The force that the book exerts on the table is not a gravitational force, it's a normal force.

The table react with an equal and opposite force which is also a normal force. So the book exerts a normal force on the table, and the table exerts a normal force on the book.

But is the force acting on the table due to gravity?

No, it's not, and in fact this force (the normal force) is only indirectly due to gravity.

The only relevant gravitational force is the force exerted by the Earth on the book. The book also exerts a gravitational force back on the Earth, but because the Earth is so heavy, that force has no noticeable effect. (The Earth also exerts a gravitational force on the table, and the table on the Earth, but those don't matter so much in this particular scenario.)

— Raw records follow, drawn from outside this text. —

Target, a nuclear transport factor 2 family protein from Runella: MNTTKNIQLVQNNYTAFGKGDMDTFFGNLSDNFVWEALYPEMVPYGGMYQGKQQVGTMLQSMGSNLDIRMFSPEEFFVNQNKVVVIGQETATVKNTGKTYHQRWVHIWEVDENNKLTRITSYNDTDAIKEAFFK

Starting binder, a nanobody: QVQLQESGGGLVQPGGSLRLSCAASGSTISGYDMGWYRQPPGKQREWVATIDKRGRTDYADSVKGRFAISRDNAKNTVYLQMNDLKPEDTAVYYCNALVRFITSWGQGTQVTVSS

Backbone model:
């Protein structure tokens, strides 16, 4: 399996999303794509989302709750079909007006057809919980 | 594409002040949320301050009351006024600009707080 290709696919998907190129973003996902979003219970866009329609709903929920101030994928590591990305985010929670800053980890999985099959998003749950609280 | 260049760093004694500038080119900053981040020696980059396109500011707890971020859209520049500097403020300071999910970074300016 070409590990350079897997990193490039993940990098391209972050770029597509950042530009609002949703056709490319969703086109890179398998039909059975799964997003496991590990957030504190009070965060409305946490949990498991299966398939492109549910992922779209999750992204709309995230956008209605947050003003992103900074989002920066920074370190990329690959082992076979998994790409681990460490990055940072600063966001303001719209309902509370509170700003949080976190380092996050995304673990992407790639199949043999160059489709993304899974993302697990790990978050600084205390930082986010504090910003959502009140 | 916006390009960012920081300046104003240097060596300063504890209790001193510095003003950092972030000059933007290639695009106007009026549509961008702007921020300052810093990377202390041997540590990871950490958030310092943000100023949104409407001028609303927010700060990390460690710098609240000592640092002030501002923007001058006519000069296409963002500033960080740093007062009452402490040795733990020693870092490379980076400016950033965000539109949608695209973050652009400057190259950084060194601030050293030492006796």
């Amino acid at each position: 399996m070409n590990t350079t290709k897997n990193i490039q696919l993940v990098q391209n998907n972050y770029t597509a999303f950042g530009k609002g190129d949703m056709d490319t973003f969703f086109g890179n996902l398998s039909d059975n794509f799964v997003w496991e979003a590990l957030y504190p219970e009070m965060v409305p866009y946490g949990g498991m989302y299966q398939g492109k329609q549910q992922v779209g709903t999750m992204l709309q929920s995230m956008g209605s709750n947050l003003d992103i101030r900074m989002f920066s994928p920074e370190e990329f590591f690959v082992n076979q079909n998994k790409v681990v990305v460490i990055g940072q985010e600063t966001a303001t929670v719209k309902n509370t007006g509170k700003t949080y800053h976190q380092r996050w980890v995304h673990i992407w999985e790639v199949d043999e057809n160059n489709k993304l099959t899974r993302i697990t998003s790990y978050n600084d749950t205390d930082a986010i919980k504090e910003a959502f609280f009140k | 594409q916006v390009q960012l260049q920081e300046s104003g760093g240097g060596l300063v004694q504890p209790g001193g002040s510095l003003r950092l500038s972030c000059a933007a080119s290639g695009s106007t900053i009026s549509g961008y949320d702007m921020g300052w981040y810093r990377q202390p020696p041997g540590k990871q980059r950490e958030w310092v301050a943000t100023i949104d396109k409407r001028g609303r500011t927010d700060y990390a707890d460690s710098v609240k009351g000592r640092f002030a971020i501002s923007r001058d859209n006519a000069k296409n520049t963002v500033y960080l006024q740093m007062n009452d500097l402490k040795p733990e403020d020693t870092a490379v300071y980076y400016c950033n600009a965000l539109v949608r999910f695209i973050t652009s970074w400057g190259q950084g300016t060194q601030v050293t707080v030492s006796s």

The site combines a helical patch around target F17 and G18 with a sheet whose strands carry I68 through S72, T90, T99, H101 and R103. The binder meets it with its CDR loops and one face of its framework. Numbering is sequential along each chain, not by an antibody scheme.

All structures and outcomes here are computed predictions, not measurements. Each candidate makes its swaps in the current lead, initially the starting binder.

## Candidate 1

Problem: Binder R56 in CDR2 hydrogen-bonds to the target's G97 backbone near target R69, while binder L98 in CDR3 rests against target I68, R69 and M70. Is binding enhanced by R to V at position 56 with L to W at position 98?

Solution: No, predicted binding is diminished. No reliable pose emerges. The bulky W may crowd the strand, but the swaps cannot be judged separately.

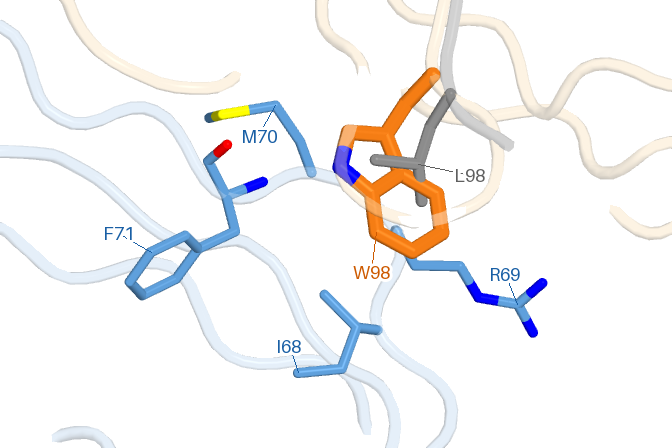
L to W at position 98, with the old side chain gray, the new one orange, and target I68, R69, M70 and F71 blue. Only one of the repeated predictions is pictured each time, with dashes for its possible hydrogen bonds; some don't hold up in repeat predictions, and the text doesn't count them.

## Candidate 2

There are two forces acting on a mass $$m$$ at the Equator.
The force due to the gravitational attraction of the Earth $$F_{\rm G}=\dfrac{GM_{\rm E}m}{R^2_{\rm E}}$$ and the force due to the mass being in contact with the Earth, $$Z'$$.

If the mass was not accelerating then its equation of motion would be $$F_{\rm G} - Z' = m\,0$$ and so those two forces would be equal in magnitude but opposite in direction.

However the Earth is spinning about its axis and so is the mass with an angular speed $$\omega$$ so the equation of motion of the mass is $$F_{\rm G} - Z' = m\,R_{\rm E} \,\omega^2$$.
This shows that $$F_{\rm G} \ne Z'$$.

You can think of the gravitational force having two components $$X'$$ and $$Y'$$.
The $$X'$$ component takes care of the centripetal acceleration $$X' = m\,R_{\rm E}\, \omega^2$$ and the $$Y'$$ component take care of the contact force due to the Earth.

The effect is a bit more complex at other positions on the Earth but non existent at the Poles where the mass would undergo no centripetal acceleration.

A brief statement would be:-The earth is only an approximate inertial reference frame as it rotates about its axis with a very small angular velocity which makes it a non inertial reference frame but it would be a good approximation to treat it as an inertial frame.